[Stored records]:
========
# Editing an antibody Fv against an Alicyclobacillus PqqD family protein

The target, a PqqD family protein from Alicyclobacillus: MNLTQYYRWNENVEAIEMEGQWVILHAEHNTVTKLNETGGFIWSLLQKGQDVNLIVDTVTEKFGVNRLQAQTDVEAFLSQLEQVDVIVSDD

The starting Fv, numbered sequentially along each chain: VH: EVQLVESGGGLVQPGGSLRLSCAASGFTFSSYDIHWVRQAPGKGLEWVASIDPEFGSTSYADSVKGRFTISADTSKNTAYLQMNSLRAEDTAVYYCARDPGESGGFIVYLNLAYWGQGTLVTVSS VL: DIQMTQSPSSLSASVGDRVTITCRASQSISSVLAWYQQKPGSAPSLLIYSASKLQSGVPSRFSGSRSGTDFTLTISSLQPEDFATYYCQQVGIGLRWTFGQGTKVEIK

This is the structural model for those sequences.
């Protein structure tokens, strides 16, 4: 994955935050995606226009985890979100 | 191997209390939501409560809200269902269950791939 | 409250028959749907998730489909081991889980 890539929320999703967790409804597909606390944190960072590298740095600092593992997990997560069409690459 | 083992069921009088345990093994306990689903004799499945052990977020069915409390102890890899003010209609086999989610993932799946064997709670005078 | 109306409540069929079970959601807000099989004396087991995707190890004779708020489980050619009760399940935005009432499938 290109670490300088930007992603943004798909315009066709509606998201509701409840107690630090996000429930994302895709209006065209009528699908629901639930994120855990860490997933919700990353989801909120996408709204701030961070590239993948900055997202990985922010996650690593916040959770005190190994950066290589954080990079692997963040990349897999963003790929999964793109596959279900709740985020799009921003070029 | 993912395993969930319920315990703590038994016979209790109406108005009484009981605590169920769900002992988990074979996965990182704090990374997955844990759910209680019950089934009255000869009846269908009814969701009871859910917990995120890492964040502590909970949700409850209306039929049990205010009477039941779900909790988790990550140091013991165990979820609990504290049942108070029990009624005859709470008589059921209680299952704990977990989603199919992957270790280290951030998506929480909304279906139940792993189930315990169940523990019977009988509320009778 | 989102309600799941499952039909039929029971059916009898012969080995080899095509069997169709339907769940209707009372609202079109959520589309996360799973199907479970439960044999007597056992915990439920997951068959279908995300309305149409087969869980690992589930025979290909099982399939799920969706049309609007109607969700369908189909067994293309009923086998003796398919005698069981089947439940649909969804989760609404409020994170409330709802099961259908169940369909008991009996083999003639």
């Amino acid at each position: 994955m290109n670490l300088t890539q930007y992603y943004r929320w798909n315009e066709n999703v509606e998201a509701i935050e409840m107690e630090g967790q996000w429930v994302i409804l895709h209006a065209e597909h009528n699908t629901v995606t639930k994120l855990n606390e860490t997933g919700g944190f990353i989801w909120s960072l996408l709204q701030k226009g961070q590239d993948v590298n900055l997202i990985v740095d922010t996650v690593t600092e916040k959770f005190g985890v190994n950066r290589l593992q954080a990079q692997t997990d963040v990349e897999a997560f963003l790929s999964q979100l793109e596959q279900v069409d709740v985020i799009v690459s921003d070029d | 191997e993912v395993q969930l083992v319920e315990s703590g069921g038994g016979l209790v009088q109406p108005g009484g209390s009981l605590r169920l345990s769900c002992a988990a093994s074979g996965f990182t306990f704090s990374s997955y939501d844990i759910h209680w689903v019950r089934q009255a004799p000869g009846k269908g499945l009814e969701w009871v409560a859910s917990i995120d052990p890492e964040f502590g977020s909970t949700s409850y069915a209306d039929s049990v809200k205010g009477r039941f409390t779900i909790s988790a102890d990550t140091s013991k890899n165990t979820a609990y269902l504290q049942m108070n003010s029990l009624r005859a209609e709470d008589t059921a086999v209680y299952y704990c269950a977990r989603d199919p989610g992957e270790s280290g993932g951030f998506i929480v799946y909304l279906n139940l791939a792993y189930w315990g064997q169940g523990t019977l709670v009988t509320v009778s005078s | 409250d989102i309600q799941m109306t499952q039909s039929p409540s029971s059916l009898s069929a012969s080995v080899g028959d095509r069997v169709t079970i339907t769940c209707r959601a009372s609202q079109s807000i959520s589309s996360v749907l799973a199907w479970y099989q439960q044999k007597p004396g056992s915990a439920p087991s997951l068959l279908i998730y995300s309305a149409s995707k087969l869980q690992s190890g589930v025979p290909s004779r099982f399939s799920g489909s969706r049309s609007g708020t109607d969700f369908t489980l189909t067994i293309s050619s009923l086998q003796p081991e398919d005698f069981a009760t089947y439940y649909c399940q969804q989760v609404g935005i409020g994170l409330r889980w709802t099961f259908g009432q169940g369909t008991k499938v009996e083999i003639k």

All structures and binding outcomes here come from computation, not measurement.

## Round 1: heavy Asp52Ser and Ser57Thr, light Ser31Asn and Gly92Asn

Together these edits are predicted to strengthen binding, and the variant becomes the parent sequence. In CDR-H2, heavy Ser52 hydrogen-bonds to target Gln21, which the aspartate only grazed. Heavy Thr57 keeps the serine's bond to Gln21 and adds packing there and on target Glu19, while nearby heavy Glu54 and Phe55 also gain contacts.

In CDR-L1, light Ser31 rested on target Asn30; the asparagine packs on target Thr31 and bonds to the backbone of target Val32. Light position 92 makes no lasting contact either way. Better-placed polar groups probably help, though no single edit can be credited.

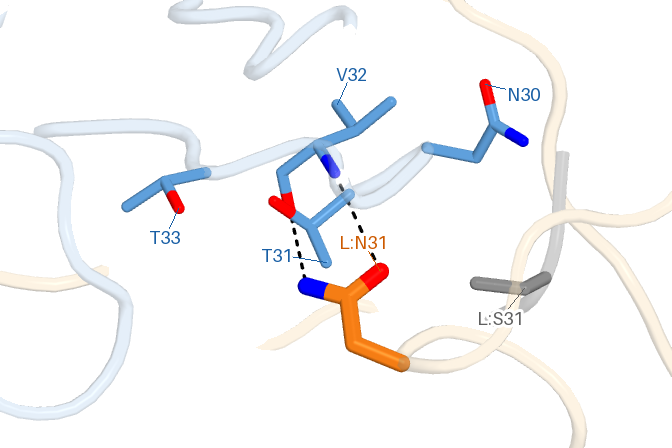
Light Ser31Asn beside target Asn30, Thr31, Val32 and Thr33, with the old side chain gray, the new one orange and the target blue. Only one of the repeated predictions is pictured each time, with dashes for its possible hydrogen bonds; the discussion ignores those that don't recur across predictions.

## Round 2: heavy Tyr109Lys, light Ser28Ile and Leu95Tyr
========
Only what runs from the line containing "All structures and" through the end of the entries above should be extracted, exactly and without pictures.

[Worked solution]:
All structures and binding outcomes here come from computation, not measurement.

## Round 1: heavy Asp52Ser and Ser57Thr, light Ser31Asn and Gly92Asn

Together these edits are predicted to strengthen binding, and the variant becomes the parent sequence. In CDR-H2, heavy Ser52 hydrogen-bonds to target Gln21, which the aspartate only grazed. Heavy Thr57 keeps the serine's bond to Gln21 and adds packing there and on target Glu19, while nearby heavy Glu54 and Phe55 also gain contacts.

In CDR-L1, light Ser31 rested on target Asn30; the asparagine packs on target Thr31 and bonds to the backbone of target Val32. Light position 92 makes no lasting contact either way. Better-placed polar groups probably help, though no single edit can be credited.

Light Ser31Asn beside target Asn30, Thr31, Val32 and Thr33, with the old side chain gray, the new one orange and the target blue. Only one of the repeated predictions is pictured each time, with dashes for its possible hydrogen bonds; the discussion ignores those that don't recur across predictions.

## Round 2: heavy Tyr109Lys, light Ser28Ile and Leu95Tyr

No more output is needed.